#### [MATERIAL SHOWN]

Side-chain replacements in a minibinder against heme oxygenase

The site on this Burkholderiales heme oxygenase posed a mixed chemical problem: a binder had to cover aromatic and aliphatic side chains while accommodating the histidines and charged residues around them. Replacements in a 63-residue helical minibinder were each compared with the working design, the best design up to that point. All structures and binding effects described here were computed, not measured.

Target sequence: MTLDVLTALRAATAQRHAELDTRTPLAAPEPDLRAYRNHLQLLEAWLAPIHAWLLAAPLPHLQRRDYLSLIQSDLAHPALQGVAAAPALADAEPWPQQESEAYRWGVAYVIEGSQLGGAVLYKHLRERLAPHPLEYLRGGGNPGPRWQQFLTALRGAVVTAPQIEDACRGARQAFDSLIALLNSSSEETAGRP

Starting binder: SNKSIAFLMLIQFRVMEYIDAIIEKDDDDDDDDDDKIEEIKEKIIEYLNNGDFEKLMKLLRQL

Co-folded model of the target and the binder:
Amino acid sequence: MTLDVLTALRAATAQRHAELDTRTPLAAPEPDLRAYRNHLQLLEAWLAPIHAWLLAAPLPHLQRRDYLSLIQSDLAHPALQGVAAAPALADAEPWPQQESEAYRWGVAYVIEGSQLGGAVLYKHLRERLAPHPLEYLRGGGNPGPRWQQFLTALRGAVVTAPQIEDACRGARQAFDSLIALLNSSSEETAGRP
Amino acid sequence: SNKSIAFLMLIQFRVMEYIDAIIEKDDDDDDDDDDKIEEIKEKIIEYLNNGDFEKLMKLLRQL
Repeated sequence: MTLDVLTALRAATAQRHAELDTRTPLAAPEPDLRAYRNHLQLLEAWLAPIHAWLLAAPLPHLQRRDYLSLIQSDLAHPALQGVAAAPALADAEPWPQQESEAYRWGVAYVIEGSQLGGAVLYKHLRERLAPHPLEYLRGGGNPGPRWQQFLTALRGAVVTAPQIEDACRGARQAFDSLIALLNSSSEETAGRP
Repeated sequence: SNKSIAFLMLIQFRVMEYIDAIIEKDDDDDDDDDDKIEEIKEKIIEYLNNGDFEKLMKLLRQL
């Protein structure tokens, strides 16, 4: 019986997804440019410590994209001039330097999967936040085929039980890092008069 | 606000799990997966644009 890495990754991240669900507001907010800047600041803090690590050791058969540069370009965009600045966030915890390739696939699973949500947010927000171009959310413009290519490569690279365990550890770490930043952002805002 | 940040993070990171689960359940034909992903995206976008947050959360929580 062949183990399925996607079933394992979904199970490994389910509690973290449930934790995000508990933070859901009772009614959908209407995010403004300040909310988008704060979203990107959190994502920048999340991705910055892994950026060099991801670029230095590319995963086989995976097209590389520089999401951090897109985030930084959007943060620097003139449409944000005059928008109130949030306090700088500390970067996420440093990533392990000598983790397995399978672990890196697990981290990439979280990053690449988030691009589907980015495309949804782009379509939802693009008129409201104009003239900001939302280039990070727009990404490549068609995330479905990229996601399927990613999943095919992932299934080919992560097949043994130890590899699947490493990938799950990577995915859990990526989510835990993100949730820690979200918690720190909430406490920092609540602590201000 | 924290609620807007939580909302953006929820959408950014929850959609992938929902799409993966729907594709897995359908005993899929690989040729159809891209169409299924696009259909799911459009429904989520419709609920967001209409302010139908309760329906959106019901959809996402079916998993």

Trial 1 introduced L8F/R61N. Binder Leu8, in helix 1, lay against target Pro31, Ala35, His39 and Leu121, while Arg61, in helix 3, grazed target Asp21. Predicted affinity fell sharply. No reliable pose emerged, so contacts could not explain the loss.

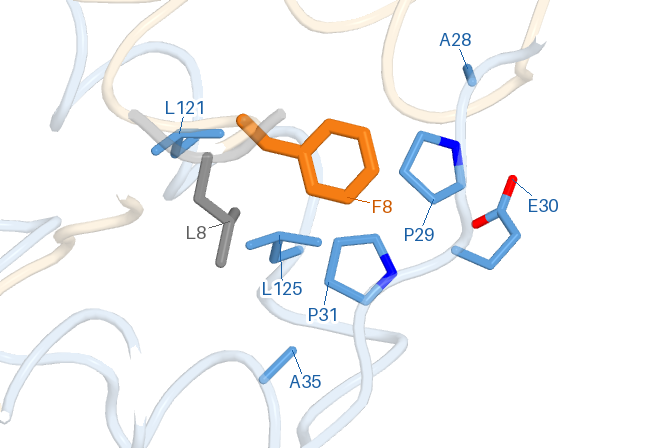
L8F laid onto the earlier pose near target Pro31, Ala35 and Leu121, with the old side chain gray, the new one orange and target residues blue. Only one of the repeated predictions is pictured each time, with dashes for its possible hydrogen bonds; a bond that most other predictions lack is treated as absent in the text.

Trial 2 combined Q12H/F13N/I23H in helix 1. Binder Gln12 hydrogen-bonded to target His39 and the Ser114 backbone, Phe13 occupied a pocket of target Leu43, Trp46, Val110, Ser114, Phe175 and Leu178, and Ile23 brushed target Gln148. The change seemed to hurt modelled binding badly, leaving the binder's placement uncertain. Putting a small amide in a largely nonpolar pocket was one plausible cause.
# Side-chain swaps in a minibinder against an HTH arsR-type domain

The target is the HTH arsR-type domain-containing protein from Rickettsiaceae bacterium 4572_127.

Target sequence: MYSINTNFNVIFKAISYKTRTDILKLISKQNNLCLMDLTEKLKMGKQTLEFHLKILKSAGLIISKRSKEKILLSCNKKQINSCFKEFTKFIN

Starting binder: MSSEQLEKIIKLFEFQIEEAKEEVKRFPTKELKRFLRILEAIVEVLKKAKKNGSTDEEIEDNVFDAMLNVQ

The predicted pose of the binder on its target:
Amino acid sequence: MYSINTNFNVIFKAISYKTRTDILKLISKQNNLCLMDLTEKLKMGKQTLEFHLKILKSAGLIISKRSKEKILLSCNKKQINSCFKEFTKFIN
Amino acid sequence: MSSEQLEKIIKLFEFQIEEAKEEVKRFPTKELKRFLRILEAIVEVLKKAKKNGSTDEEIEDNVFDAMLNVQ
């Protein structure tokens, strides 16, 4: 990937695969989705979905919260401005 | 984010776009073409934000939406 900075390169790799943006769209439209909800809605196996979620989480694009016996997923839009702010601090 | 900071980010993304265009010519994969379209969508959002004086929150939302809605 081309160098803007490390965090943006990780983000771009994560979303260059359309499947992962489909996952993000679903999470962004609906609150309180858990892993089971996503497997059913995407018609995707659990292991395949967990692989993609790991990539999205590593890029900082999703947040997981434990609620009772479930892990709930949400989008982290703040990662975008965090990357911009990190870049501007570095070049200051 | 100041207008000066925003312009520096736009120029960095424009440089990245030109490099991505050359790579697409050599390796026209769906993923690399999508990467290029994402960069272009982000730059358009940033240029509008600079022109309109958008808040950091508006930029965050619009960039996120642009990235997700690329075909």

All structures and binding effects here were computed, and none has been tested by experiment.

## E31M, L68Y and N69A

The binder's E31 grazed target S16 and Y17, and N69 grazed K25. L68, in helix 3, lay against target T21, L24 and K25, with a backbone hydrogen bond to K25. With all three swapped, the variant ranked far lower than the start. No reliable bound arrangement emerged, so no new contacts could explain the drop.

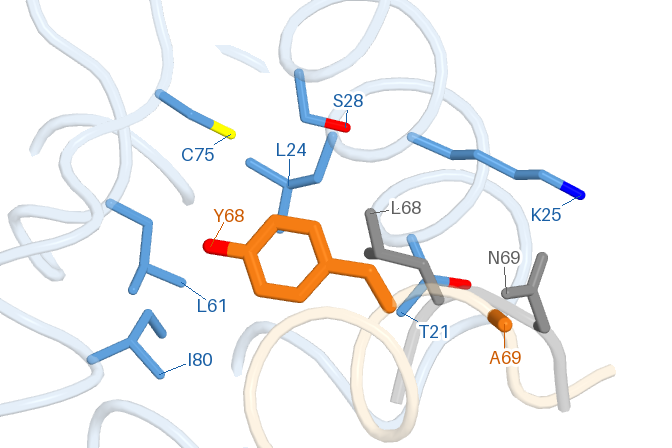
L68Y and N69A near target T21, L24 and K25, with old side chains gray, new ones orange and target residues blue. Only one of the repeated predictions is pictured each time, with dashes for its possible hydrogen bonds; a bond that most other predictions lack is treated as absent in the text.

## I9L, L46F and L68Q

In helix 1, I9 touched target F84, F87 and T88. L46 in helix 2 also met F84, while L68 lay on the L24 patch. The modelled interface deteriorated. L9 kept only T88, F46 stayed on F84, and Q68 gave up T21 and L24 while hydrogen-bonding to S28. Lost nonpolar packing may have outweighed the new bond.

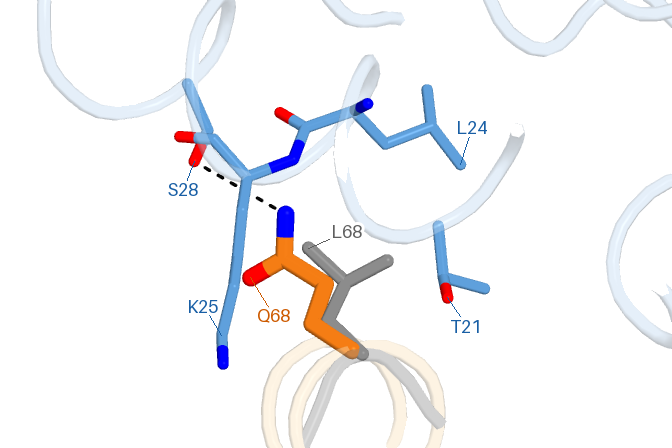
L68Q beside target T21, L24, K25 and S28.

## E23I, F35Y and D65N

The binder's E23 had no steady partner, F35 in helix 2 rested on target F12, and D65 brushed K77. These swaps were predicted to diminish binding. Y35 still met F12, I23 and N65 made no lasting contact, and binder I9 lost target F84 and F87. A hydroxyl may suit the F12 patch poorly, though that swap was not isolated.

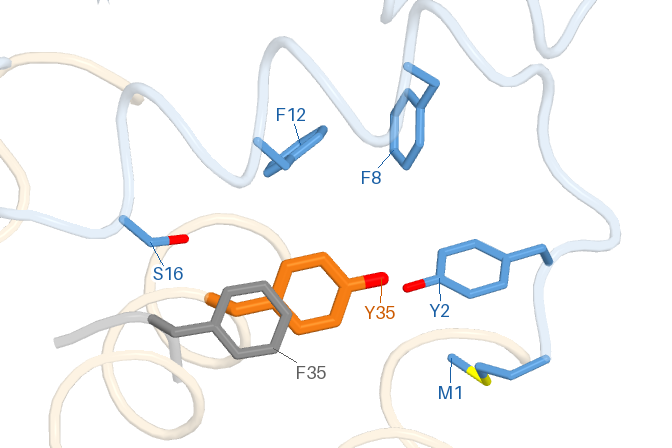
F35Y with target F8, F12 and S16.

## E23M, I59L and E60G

#### [WORK TO BE COMPLETED]
Collect the complete line wherever the string "other" appears in the records.

#### [TASK SOLUTION]
L8F laid onto the earlier pose near target Pro31, Ala35 and Leu121, with the old side chain gray, the new one orange and target residues blue. Only one of the repeated predictions is pictured each time, with dashes for its possible hydrogen bonds; a bond that most other predictions lack is treated as absent in the text.
L68Y and N69A near target T21, L24 and K25, with old side chains gray, new ones orange and target residues blue. Only one of the repeated predictions is pictured each time, with dashes for its possible hydrogen bonds; a bond that most other predictions lack is treated as absent in the text.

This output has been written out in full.